Concurso Enescu (IV): Piano
エネスコ国際コンクール(IV):ピアノ部門
第20回ジョルジュ・エネスコ国際コンクール(ブカレスト)の最終部門はピアノに捧げられます。50名の参加者による第1ラウンドは、9月10日から12日までブカレスト国立音楽大学のジョルジュ・エネスコ・ホールで行われます。ここから12名が選抜され、9月14日と15日に同会場で第2ラウンドが行われます。準決勝は9月17日、決勝は9月19日に、いずれもルーマニア・アテネウムで開催されます。
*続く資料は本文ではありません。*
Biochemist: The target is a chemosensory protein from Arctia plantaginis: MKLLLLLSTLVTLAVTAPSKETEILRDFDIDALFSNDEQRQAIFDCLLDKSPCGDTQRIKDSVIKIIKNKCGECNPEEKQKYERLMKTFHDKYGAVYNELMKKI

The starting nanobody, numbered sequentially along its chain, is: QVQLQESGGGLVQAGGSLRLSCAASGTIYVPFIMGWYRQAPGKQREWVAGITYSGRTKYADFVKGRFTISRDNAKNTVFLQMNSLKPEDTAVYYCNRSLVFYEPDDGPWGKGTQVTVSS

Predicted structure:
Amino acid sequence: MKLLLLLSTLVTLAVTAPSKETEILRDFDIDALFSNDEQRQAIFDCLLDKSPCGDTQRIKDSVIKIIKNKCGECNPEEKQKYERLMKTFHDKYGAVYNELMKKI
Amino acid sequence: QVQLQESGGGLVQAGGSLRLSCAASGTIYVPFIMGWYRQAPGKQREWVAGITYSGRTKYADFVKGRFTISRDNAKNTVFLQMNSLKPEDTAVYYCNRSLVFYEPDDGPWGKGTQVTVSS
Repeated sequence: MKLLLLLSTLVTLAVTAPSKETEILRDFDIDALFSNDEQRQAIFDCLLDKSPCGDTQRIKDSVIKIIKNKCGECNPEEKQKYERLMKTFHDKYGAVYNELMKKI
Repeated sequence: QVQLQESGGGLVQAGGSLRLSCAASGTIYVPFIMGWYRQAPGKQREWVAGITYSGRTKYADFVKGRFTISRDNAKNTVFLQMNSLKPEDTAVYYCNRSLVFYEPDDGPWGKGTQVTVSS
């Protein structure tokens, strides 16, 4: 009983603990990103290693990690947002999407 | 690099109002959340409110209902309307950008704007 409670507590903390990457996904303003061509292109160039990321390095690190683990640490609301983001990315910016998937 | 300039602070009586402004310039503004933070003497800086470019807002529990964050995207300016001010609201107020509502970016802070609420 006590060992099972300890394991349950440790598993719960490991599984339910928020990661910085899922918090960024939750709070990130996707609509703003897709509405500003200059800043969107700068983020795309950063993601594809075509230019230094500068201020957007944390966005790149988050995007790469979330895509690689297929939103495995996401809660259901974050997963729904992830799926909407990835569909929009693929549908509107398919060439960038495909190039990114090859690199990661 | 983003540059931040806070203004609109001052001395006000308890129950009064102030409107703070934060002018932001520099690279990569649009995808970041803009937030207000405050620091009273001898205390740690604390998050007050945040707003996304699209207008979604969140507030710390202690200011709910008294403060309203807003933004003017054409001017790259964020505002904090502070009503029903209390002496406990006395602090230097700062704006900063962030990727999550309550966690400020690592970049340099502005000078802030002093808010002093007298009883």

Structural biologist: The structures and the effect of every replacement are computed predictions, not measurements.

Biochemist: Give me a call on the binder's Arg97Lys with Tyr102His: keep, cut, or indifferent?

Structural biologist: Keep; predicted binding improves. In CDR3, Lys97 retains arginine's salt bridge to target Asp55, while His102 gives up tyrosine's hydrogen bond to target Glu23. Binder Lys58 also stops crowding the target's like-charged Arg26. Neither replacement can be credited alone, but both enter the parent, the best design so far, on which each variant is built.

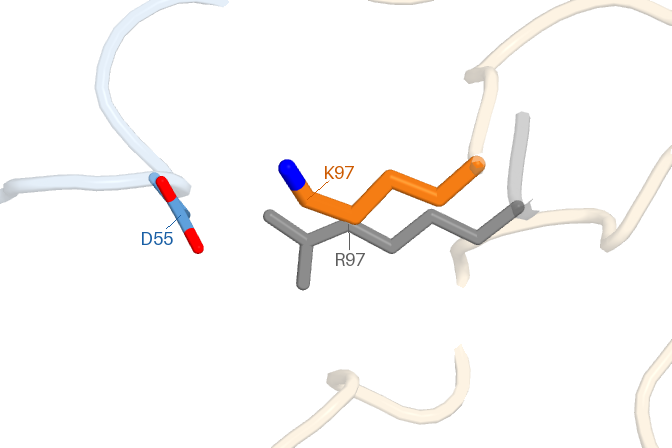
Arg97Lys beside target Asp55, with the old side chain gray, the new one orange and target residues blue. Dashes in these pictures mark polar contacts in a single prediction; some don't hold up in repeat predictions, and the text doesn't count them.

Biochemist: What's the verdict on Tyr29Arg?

この第1ラウンドにスペインやラテンアメリカからの参加者はいません。一方で東アジア出身のピアニストの存在感は非常に大きく、ヴァイオリンやチェロ部門よりも多い状況です。アジア諸国から他国(米国やカナダなど)へ帰化した演奏者を除き、中国、日本、韓国、台湾、香港から参加するピアニストは40名で、候補者の80%を占めます(ヴァイオリン部門は21名、チェロ部門は18名)。また、ロシアからの参加者が1名のみでウクライナからの参加者がいないことも注目されますが、審査員や第1ラウンドで演奏される作曲家の中では「ロシア派」の割合が非常に高くなっています。
第1ラウンドの課題
この第1ラウンドでは、ピアニストは最大30分間のリサイタルを行う必要があり、以下の曲目を含めることが義務付けられています。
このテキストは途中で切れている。